蛙鳴聲中
2024-10-04 07:50:19
作者: 鄧鵬 主編
鄰水 李忠公
作者簡介
李忠公,男,一九六四年高中畢業,同年上山下鄉到達縣地區鄰水縣九龍區風埡公社林場,後撤場插隊。一九七二年因有美術特長留在鄰水縣工作,曾當過中學教員、縣川劇團美工。後調中共重慶市委黨校工作,現已退休。三級美術師。一九八三年加入中國美協四川分會,現為美協重慶分會會員。曾在《四川畫報》《中國婦女》《四川農民報》《巴山文藝》等多種刊物上發表過水印木刻、黑白木刻作品,為近三十本書籍設計了封面。
山村夏夜,晶亮亮的星星滿掛藍黑黑的天幕,涼風習習,荷香陣陣,小蟲低吟,蛙鳴聲聲。一片荷塘,彎彎稻田,叢叢青竹圍繞著農家小院。一座土牆小青瓦屋落座在小院西角,那就是我撤場插隊後的知青之家。三十三年前,我曾在那兒度過了孤獨的插隊生活中一個充滿感情狂瀾的夜晚。其情其景至今鐫刻心底,歷歷在目。

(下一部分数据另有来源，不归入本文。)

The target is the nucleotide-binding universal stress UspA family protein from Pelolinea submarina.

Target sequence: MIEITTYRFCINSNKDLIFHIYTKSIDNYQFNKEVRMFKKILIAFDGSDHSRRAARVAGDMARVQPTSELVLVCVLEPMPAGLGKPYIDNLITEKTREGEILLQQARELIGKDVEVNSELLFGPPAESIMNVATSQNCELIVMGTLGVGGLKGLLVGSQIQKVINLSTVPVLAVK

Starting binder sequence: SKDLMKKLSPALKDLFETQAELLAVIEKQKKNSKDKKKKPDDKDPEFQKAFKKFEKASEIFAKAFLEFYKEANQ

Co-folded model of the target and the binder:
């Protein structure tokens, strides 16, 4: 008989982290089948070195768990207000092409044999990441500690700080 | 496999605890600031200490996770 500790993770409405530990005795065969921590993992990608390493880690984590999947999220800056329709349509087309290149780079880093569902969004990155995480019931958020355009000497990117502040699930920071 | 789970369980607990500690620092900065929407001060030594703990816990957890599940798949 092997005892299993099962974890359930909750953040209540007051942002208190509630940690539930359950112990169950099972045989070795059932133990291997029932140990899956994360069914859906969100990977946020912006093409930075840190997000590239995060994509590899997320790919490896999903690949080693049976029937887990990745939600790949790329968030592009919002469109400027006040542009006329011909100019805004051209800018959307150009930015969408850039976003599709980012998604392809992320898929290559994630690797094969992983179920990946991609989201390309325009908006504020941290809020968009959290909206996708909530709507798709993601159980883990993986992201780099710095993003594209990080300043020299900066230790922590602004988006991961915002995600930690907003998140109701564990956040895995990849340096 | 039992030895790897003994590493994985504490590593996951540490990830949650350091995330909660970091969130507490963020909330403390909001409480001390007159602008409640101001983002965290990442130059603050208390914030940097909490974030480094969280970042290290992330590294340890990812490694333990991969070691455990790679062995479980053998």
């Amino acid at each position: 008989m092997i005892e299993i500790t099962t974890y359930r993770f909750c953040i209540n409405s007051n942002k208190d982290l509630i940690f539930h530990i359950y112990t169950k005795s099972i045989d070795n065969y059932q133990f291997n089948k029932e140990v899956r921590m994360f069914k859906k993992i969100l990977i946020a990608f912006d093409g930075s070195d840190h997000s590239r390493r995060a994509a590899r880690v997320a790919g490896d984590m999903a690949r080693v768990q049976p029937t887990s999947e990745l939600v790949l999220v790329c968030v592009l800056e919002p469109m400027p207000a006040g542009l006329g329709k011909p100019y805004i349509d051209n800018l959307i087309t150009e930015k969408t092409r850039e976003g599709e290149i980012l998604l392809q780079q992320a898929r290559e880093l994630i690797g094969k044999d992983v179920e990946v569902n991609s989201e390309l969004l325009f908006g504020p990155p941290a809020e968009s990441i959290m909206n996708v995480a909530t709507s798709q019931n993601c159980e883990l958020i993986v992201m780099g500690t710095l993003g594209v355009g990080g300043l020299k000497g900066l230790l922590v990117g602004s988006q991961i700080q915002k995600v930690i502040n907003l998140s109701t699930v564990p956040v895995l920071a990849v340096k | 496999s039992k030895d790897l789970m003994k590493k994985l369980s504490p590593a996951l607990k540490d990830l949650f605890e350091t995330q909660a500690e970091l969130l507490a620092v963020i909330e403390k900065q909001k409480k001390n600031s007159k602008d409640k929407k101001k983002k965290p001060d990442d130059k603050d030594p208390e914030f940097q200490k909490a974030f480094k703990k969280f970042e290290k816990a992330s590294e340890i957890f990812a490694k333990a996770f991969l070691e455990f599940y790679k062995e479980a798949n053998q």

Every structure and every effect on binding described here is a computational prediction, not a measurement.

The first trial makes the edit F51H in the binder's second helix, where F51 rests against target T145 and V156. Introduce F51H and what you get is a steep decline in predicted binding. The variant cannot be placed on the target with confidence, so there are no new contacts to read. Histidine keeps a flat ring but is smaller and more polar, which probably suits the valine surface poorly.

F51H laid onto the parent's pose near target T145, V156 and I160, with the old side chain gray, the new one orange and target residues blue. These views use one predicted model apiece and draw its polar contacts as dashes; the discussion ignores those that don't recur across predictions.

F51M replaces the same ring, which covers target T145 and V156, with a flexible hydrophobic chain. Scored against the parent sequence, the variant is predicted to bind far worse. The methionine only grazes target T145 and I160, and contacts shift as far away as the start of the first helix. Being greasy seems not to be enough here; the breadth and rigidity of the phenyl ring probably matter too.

當年二十六歲的我,獨身一人,站在寢室的小桌前,煢煢孑立,形影相弔。桌上用藍墨水瓶製作的煤油燈微弱的豆點光亮眨著「雞眼」,投照在燈前展開的一封信上。那是四個月前,從鄰縣山那邊飛來的一封字句平淡而言真意誠的情書,是一個叫小照的女孩主動給我寫來的;這出乎我的意料,讓我悲喜交加。
在過去的四個月里,我記不清讀它有多少遍,一字一句完全能背誦了。不知為什麼,給她回信就這麼難:是收下她的愛呢?還是婉拒其情?一時竟下不了決斷。四個月來,我幻想、憧憬,激盪著青春的情懷,嚮往著溫馨浪漫的愛情,品味著苦澀人生中從天而降的幸福,情意綿長。四個月來,我又愁緒滿懷,對希望渺茫的未來莫名的惆悵,矢志不渝的人生目標在現實中無情的幻滅,冰涼了年輕而火熱的心與熾熱的情。我深思長慮、權衡比較,夜不能寐。
群山睡了,田野睡了,屋後竹林里的鳥兒早已入了夢鄉,唯有那可愛的小青蛙陪伴著我,在田邊地角、稻田荷塘萬鼓齊鳴,奏響了夏夜美妙的樂章。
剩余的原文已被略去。